— Assignment —
Only the number is needed: how many lines of the records include "acid"?

┌────────

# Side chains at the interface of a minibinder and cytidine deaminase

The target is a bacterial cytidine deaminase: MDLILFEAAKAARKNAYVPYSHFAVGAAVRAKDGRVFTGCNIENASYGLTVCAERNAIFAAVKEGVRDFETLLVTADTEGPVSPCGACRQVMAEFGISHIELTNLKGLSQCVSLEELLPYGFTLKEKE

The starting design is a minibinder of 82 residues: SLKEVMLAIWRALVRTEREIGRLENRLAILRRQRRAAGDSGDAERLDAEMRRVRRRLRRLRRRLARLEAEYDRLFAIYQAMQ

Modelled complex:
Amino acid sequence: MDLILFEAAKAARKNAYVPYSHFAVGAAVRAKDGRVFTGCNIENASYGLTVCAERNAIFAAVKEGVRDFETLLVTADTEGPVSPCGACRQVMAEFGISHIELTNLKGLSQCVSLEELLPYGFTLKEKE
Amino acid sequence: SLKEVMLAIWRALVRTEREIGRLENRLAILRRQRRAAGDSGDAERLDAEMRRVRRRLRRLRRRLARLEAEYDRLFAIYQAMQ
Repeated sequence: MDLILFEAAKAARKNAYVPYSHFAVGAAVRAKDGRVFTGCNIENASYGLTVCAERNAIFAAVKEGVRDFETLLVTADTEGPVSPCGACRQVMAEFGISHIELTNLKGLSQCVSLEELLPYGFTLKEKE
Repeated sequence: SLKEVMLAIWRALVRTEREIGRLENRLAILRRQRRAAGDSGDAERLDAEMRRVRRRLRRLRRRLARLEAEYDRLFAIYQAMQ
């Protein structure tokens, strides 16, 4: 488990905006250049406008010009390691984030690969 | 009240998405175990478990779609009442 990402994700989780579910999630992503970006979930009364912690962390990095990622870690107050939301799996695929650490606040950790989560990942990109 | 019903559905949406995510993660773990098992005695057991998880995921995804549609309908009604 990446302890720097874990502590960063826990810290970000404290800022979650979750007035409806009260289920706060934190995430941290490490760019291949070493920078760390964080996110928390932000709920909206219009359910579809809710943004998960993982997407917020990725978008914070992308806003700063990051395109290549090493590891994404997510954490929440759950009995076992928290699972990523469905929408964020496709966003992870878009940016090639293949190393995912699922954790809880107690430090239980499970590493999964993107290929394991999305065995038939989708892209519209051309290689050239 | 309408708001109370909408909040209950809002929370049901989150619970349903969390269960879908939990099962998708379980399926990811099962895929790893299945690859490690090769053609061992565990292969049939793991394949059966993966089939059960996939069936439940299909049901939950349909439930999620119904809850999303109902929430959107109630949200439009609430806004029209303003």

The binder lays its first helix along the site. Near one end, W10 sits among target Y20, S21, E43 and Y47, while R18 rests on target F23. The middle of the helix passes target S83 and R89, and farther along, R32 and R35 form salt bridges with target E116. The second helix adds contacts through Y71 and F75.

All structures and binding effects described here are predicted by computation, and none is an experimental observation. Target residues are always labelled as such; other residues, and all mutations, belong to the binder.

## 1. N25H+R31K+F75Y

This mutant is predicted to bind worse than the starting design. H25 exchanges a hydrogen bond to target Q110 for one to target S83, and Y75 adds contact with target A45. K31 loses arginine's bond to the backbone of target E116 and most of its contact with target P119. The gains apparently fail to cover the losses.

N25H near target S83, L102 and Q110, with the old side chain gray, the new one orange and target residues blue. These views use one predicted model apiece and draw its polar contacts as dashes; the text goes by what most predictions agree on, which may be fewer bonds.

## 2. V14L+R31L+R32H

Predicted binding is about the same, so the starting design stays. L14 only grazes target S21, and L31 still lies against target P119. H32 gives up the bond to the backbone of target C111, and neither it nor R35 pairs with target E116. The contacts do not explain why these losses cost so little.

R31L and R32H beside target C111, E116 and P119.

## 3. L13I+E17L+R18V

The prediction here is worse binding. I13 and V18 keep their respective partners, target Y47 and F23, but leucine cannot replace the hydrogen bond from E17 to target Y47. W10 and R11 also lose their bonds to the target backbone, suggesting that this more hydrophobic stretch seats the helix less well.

└────────

— Solution for this problem —
2